Doğal afetler ve salgın döneminde yardım alamayan çiftçilerimiz, ürün ve gelir kaybını telafi edebilecek tarım sigortasından da yararlanamıyor. Çiftçi Kayıt Sistemi'ne kayıtlı olup olmadığına bakılması, primlerin yüksekliği, çiftçilerimizin ürünlerini sigortalatmasının önünde en önemli engelleri oluşturmaktadır.
TARSİM 2019 yılı verilerine göre, ekim alanlarının sadece yüzde 13'ü sigortalı görünmektedir, yüzde 87'lik alana sahip çiftçi sigorta yaptıramamış. Kanunda çiftçilerin kooperatif üyesi olma zorunluluğu, en az yüzde 40 ve üzeri zarar görenleri kapsaması, hazine arazileri ve miras arazileri birçok çiftçiyi kapsam dışında bırakarak eşitsiz bir durum yaratmaktadır. Bu nedenle, çiftçilerin doğal afetlerden dolayı yaşadığı zararların tamamının karşılanması ve tarımsal sigortanın kapsamının genişletilmesi gerekmektedir. Bu yılı da kapsayacak düzenlemeler yapılmalıdır.

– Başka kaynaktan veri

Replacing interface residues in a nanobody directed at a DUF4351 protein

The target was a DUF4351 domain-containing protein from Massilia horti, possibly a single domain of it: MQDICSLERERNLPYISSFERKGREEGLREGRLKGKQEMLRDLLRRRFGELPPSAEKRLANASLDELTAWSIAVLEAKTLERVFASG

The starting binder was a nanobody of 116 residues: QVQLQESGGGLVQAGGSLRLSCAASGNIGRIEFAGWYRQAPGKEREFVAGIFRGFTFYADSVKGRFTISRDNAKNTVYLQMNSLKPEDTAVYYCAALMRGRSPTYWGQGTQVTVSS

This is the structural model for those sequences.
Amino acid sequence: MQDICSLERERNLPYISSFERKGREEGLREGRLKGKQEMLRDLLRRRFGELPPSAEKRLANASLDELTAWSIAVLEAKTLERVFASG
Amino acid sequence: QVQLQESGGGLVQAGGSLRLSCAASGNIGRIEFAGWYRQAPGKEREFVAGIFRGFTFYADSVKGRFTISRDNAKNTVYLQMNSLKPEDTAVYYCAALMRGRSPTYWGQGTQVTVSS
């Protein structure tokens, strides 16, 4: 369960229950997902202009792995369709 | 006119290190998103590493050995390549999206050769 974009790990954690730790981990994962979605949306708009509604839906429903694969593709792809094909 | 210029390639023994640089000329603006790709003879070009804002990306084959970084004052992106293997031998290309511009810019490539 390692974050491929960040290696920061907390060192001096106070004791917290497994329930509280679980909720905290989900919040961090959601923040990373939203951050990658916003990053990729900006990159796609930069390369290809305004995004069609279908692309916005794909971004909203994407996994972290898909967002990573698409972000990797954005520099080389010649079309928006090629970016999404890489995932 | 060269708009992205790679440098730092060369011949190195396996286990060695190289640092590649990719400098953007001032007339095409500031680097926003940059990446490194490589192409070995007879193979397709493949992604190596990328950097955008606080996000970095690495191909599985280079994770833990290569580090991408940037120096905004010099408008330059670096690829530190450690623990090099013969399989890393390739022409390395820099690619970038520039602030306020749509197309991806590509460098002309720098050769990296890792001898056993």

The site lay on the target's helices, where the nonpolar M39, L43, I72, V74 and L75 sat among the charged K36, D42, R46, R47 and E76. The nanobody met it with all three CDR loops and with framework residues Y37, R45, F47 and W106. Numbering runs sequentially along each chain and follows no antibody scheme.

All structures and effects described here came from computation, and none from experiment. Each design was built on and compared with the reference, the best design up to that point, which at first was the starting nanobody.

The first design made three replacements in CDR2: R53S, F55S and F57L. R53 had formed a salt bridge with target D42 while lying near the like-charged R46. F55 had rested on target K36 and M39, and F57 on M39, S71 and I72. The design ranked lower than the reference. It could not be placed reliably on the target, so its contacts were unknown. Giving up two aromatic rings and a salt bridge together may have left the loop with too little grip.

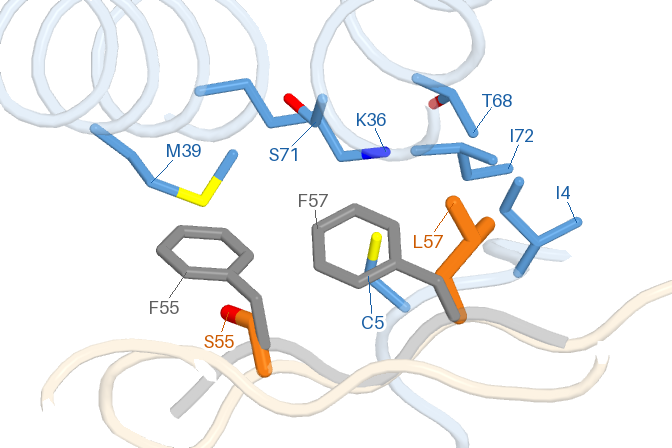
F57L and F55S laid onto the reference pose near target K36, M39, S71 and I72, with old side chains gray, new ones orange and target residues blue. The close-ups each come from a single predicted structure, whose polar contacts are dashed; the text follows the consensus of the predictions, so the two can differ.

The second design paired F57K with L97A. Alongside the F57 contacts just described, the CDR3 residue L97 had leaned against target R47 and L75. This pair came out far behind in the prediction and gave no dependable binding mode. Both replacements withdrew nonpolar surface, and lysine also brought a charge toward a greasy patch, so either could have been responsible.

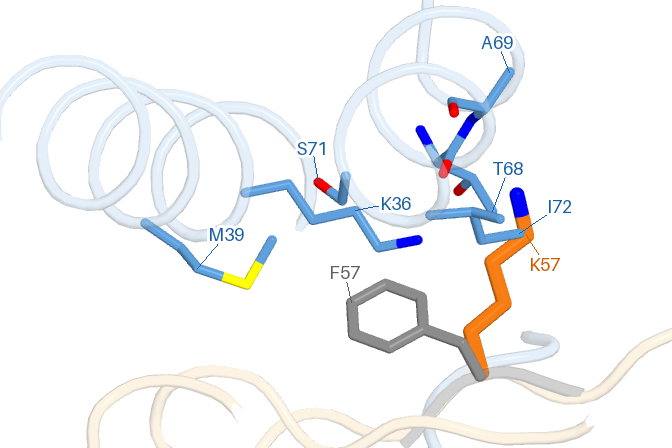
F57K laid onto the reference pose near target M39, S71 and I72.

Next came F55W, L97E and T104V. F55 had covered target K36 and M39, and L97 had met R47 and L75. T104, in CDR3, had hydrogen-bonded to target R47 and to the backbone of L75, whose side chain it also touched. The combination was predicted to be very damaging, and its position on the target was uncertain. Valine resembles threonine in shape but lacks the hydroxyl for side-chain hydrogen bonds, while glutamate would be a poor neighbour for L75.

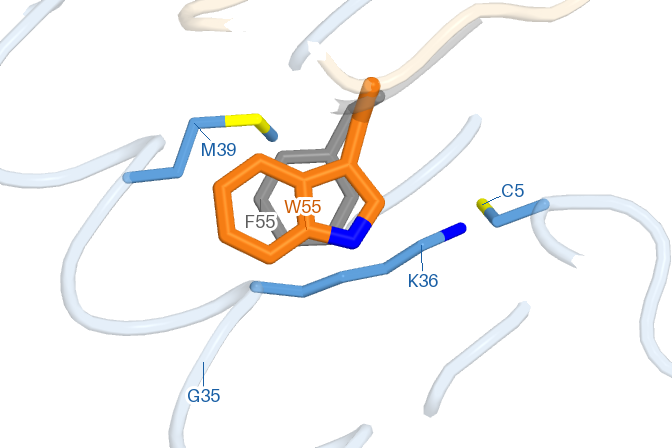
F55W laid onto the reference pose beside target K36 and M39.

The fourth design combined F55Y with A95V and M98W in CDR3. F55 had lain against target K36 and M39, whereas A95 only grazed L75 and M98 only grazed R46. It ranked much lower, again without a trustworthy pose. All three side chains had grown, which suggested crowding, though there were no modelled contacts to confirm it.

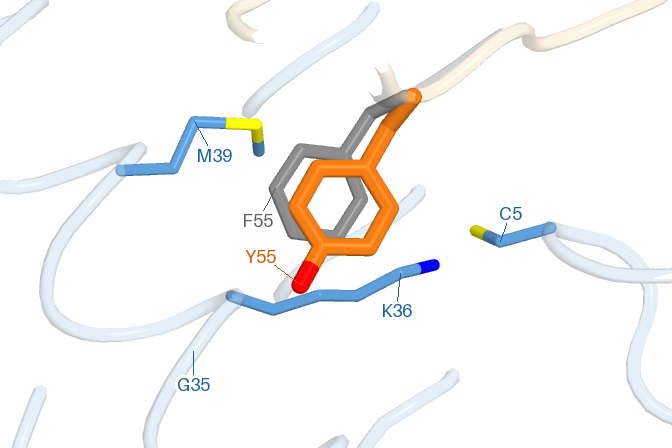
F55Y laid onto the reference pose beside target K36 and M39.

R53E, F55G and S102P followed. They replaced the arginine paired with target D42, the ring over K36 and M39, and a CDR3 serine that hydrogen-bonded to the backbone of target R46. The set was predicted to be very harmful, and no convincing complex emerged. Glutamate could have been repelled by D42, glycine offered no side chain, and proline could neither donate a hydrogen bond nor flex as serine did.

Değerli üyeler, ülkemizde, yıllar boyu, yerli yersiz kalemlere hoyratça harcama yapılırken üretimin belkemiği olan tarıma Anayasa'mızın emrettiği devlet desteği dahi verilmiyor. Tarıma destek olmak amacıyla 2006 yılında çıkarılan kanunla, devlet gayrisafi millî hasılanın en az yüzde 1'ini tarıma vermek zorundadır. Ancak AKP hükûmetleri, maalesef, 2007'den bu yana çiftçiye hiçbir zaman yüzde 1 destek vermedi. AKP'nin bugüne kadar ödemediği ve devleti çiftçiye borçlandırdığı tutarı ise 170 milyar lira. Bu borç ödense çiftçinin piyasalara olan 130 milyar lira borcu kapanacak, geri kalanı çiftçinin cebine kalacak, tarımı geliştirmeye harcayacak. Ama nerede! Kim bilir, çiftçinin hakkı olan paralar hangi yandaşa peşkeş çekildi. (CHP sıralarından alkışlar)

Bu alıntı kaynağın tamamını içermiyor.